Linda was diagnosed with breast cancer aged 53 and died three years later. And as Stella nears her 41st birthday, she has been getting more cancer tests as she is petrified of leaving her children alone.
She added: “I try to be really preventative and get regular check-ups. I’m not OK with death. But I’m a real believer in trying to live in the moment.”
Stella wells up when she talks of how her vegetarian, animal rights activist mother is still her biggest fashion influence.
She has just launched her latest fragrance, L.I.L.Y. — named after the nickname her ex-Beatle dad Paul gave to her mum, which stood for “Linda I Love You”. It’s also a tribute to spring — the season in which her mum died in 1998.
Stella tells the September issue of US Harper’s Bazaar: “That was my dad’s nickname for my mum and I always knew I wanted to create a fragrance called Lily.
“Lily of the valley was a flower my mum loved and it’s also one that I love. I love that it represents spring, I love the way it looks, I love everything about it.
“I love that it blooms, only fleetingly, in spring.
“My mum’s death is definitely the most difficult thing in the world I’ve ever had to encounter.
“It’s with me every day, the thought of how one deals with all of the repercussions. I’m aware that it’s part of everything I do, in a good way and a bad way.

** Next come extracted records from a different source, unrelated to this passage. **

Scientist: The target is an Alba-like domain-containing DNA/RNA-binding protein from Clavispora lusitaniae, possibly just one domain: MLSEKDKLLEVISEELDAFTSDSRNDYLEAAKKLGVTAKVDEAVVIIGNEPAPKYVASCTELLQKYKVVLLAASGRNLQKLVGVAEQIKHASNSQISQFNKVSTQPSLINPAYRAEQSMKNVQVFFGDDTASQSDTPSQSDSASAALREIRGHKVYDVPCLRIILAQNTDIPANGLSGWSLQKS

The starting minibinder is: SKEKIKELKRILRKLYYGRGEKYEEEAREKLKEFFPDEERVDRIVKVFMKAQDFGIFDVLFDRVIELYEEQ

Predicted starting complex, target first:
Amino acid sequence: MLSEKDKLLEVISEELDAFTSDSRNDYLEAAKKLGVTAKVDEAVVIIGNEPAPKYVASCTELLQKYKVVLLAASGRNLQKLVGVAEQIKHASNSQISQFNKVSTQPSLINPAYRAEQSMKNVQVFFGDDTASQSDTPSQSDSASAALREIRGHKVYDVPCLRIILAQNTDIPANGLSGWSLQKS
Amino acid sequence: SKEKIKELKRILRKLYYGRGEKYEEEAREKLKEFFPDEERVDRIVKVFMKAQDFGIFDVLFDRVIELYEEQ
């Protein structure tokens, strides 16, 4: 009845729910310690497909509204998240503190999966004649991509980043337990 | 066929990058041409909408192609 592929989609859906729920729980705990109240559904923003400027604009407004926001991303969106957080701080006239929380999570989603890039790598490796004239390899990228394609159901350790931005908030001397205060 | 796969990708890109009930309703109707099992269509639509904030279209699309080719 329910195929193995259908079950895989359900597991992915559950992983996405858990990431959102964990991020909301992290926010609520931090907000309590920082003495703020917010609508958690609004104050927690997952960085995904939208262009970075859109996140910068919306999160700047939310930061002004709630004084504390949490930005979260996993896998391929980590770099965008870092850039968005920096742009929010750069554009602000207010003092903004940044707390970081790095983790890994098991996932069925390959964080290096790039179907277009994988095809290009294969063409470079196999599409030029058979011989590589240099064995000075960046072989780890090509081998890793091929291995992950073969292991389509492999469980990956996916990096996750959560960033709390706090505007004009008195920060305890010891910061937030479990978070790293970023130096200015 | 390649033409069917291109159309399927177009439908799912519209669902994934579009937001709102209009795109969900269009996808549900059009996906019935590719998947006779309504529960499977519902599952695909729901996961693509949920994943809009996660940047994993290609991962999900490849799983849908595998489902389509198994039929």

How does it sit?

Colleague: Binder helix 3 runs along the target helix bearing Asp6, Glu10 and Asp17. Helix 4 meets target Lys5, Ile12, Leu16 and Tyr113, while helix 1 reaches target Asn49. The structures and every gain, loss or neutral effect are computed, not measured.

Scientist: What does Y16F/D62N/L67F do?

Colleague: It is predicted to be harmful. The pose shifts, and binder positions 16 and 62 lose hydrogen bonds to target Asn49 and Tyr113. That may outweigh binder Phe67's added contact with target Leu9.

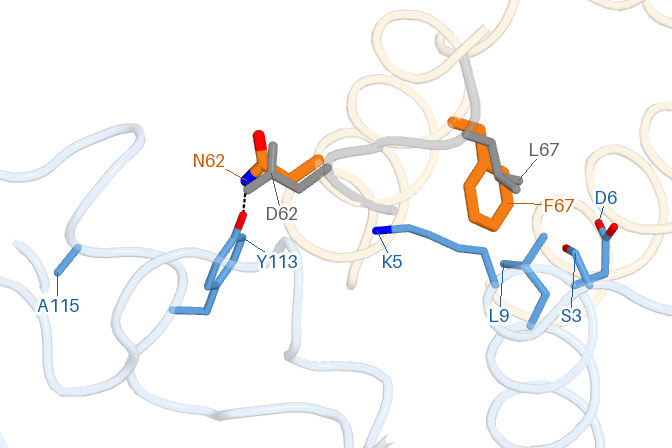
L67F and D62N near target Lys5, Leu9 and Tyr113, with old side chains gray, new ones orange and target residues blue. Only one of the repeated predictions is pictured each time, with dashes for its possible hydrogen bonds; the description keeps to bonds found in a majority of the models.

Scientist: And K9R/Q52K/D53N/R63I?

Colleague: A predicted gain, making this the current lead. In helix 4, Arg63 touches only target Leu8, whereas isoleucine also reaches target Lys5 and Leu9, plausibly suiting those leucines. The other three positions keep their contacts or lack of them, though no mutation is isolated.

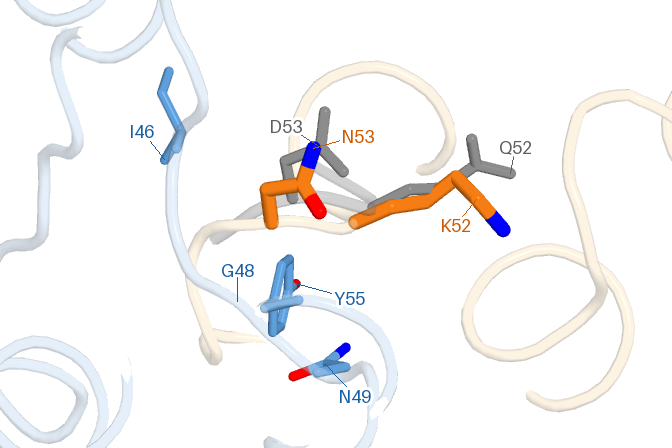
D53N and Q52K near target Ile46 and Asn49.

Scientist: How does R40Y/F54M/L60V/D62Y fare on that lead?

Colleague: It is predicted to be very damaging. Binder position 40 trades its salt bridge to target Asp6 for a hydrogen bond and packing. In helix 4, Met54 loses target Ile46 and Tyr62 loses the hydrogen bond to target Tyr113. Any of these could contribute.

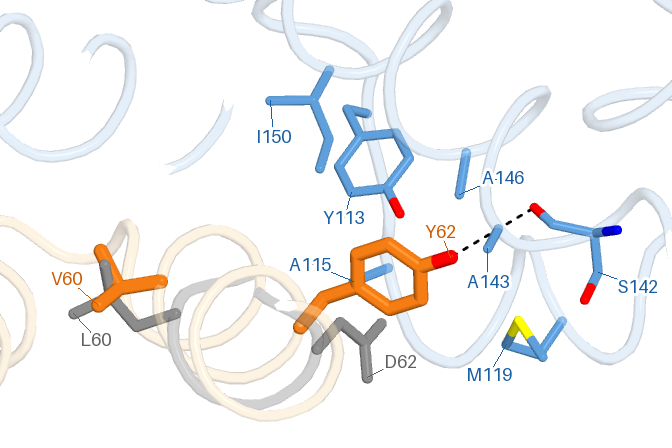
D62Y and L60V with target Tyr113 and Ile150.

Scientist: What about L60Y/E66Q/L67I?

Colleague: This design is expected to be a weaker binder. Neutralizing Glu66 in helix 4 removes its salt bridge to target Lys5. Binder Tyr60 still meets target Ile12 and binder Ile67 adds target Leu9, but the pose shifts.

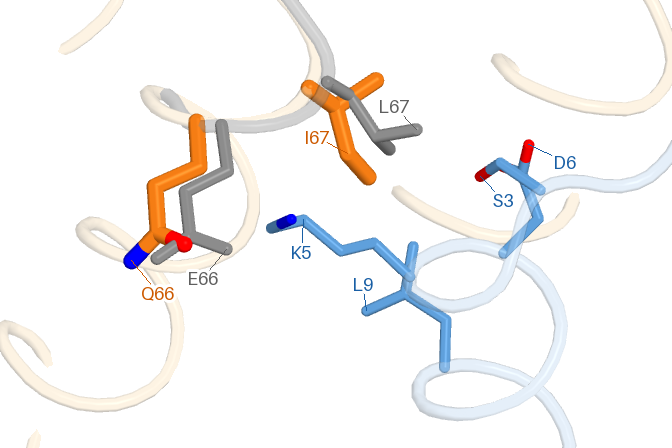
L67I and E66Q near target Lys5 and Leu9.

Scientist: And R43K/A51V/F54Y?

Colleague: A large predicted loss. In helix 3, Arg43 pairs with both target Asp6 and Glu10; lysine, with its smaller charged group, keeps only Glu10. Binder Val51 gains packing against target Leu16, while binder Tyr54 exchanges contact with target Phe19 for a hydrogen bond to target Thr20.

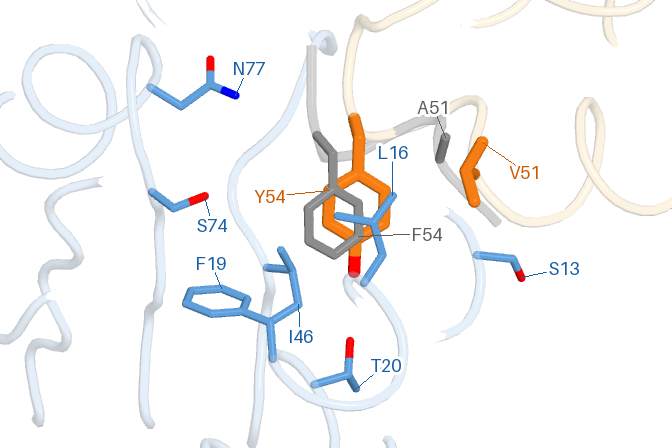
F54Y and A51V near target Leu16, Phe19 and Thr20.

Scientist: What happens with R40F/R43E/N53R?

“I have huge admiration for my mum. I think that I’m keeping alive some of the things she believed in and elaborating on that.
“In the coolest sense, she was totally unaffected and that’s a big part of my underlying ethos.
“My mum cut her own hair and she never put product in it. She never wore make-up.”
Stella was named after both of her mum’s grandmothers. At her birth, Paul prayed that she would be born “on the wings of an angel” and he and Linda would later call their group Wings in her honour.
Her mum’s glam rock wardrobe inspired Stella’s love of fashion.
But one of her greatest regrets is that Linda didn’t live to see her successes, especially the Team GB kits that are now so familiar to the nation.
Stella, who married brand consultant Alasdhair Willis nine years ago in an updated version of Linda’s 1969 wedding dress, said: “She saw my first couple of shows, so I have to be glad that she saw me having a job and looking like I was on the right track. But she didn’t meet my husband or my kids and they didn’t get to meet her.”
Stella strives to give her kids — sons Miller, seven, Beckett, four, and daughters Bailey Linda, six, and two-year-old Reiley — as normal an upbringing as possible while juggling her global business.
She cooks their meals and makes time to drive them to school and tell them bedtime stories, just like her mum did for her.
Stella was said to be unable to stand the sight of her dad’s second wife Heather Mills, who he wed four years after Linda’s death.
But it seems she gets along much better with his third wife, American Nancy Shevell. Stella even designed the replica Wallis Simpson wedding dress Nancy wore for her marriage to Paul last October.
Stella, her 70-year-old dad and Nancy were most recently spotted together cheering on the British women’s cycling team as they scored gold at London 2012.
But whatever milestones Stella hits in her career, she says just one thing is on her mind — one of her mum’s old mottos.
She said: “My mum used to always say, ‘Health is wealth.’
“And for me, I can’t think of anything more important or more true.”